═══ Dataset records ═══

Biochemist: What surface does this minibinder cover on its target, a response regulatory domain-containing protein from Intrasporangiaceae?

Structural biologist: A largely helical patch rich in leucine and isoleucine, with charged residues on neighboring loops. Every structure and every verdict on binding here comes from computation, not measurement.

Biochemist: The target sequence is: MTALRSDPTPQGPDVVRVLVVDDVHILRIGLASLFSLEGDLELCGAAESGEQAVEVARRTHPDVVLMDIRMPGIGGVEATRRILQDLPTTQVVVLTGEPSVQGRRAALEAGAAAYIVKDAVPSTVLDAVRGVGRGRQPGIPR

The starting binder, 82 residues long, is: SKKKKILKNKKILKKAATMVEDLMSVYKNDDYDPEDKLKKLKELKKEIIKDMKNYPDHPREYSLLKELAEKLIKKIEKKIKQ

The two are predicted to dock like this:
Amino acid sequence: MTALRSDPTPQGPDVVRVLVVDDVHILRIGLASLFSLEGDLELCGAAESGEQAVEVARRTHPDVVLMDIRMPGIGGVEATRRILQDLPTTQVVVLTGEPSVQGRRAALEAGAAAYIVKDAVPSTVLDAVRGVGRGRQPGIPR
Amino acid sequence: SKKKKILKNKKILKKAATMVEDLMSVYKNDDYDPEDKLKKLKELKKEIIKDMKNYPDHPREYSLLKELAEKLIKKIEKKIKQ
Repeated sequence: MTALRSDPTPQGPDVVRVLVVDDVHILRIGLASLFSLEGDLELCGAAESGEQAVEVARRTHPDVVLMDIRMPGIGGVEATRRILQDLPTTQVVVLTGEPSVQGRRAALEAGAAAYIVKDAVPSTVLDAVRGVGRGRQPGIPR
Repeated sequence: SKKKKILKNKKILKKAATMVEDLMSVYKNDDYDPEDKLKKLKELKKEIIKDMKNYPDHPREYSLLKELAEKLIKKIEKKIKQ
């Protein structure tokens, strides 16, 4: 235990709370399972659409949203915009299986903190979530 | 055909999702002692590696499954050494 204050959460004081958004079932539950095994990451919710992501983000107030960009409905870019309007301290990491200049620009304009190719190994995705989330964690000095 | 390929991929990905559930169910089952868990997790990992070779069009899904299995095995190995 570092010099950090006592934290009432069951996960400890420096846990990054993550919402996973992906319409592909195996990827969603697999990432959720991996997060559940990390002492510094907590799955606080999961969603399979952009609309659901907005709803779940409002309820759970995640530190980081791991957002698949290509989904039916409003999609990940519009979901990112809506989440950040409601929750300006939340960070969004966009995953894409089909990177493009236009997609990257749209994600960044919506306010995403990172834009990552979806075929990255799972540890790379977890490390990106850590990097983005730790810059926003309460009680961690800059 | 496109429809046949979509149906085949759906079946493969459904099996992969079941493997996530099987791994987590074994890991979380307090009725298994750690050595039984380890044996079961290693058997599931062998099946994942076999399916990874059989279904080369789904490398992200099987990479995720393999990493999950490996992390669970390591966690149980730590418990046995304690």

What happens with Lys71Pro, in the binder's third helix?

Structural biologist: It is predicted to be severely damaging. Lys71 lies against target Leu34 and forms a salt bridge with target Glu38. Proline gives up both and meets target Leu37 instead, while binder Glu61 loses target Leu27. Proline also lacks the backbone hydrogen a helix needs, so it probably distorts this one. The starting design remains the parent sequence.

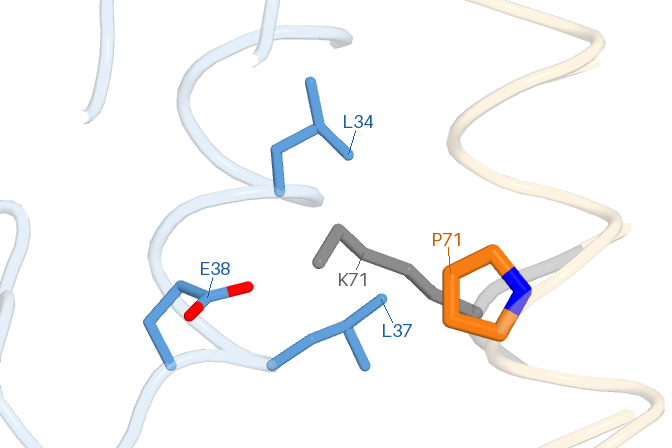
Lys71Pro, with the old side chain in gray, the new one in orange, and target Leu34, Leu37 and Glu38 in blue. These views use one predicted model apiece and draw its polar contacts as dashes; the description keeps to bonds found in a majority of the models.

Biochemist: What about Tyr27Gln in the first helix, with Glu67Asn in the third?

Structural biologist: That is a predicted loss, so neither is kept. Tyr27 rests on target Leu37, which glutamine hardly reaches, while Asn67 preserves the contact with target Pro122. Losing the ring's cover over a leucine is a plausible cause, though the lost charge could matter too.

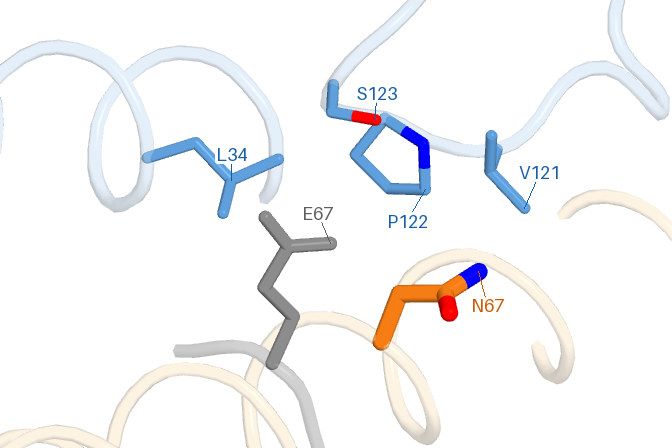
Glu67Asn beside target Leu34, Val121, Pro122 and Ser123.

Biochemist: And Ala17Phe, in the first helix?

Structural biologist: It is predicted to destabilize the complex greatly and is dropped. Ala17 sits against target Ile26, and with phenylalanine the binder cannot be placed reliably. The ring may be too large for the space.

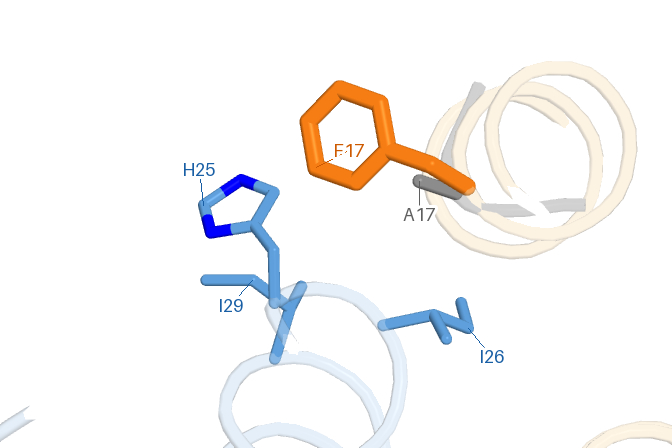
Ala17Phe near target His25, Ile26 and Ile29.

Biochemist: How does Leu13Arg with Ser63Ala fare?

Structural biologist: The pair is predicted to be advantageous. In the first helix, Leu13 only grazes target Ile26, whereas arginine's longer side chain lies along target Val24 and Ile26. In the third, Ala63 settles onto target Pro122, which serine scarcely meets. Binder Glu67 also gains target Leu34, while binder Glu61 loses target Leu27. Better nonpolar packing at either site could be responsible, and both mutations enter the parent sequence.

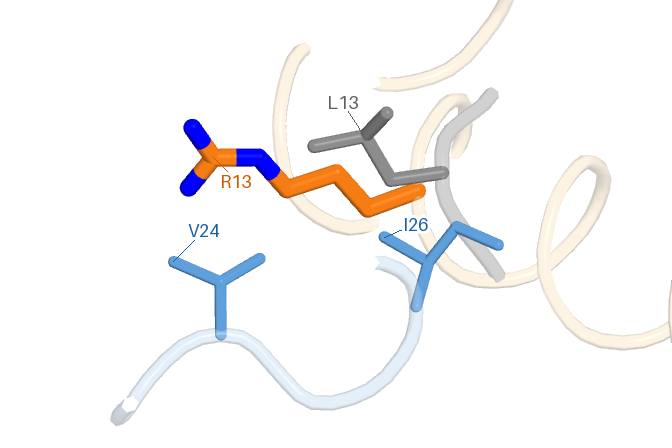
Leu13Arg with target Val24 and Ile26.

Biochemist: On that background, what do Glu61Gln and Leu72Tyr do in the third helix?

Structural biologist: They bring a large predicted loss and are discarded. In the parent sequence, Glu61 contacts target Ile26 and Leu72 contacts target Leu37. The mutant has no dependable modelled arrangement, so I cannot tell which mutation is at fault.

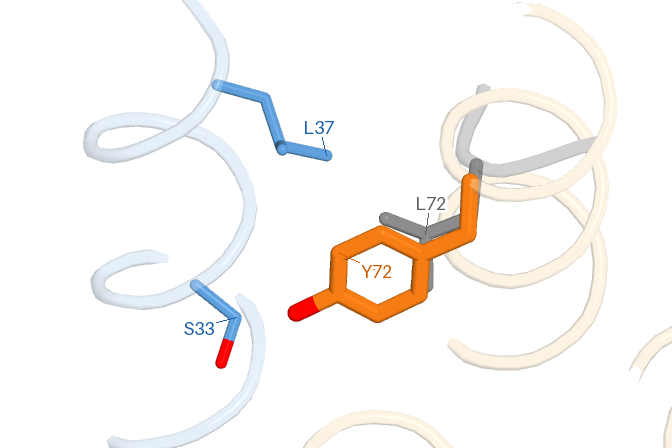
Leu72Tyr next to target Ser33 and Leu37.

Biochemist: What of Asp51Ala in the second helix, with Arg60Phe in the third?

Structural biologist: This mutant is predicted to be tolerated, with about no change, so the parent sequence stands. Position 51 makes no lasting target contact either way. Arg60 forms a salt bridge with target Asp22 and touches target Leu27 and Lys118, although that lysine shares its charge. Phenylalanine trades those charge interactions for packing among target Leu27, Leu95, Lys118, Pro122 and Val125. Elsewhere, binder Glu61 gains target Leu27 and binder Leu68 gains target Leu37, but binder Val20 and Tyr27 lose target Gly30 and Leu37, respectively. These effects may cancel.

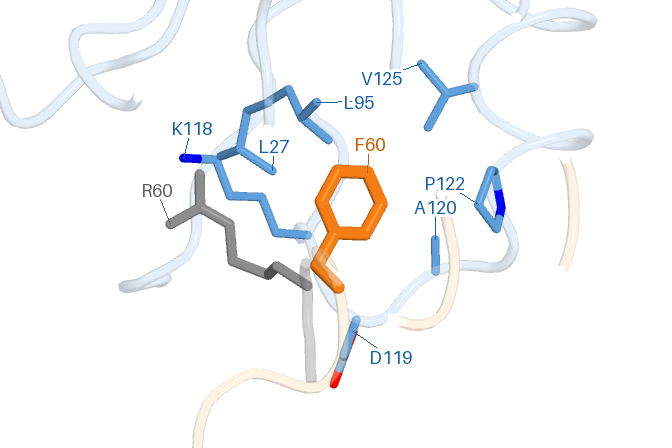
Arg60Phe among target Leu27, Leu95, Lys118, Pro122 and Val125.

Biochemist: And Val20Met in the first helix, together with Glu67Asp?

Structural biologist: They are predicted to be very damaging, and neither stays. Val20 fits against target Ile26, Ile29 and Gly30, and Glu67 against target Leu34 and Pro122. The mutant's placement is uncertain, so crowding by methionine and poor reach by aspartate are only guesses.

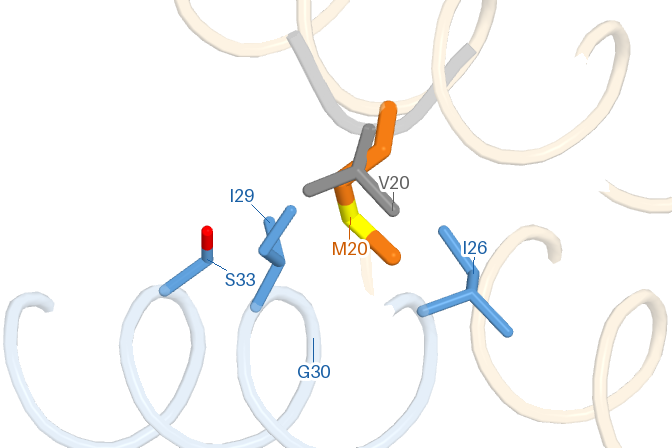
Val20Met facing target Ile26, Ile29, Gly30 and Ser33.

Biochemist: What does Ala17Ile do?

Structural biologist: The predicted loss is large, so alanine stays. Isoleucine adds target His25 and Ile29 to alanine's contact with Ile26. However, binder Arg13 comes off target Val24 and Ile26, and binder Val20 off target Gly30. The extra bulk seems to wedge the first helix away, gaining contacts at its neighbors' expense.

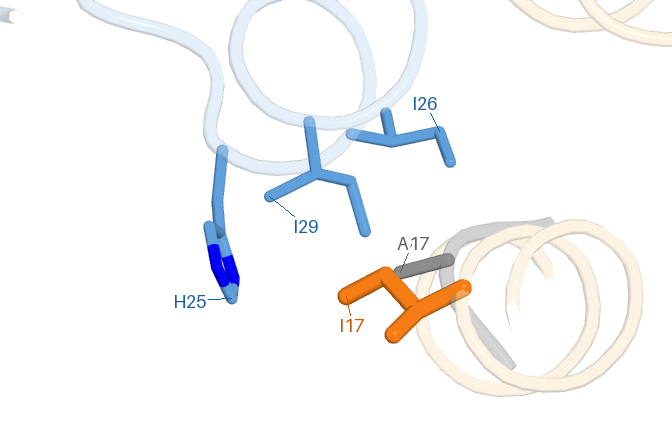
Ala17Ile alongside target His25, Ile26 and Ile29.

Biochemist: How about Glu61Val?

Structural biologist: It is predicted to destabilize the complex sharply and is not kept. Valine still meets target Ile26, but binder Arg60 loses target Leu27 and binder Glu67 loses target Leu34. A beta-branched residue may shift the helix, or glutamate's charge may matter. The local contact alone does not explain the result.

═══

Search the data for the string "third" and copy out every line where it is found.

What happens with Lys71Pro, in the binder's third helix?
Biochemist: What about Tyr27Gln in the first helix, with Glu67Asn in the third?
Structural biologist: The pair is predicted to be advantageous. In the first helix, Leu13 only grazes target Ile26, whereas arginine's longer side chain lies along target Val24 and Ile26. In the third, Ala63 settles onto target Pro122, which serine scarcely meets. Binder Glu67 also gains target Leu34, while binder Glu61 loses target Leu27. Better nonpolar packing at either site could be responsible, and both mutations enter the parent sequence.
Biochemist: On that background, what do Glu61Gln and Leu72Tyr do in the third helix?
Biochemist: What of Asp51Ala in the second helix, with Arg60Phe in the third?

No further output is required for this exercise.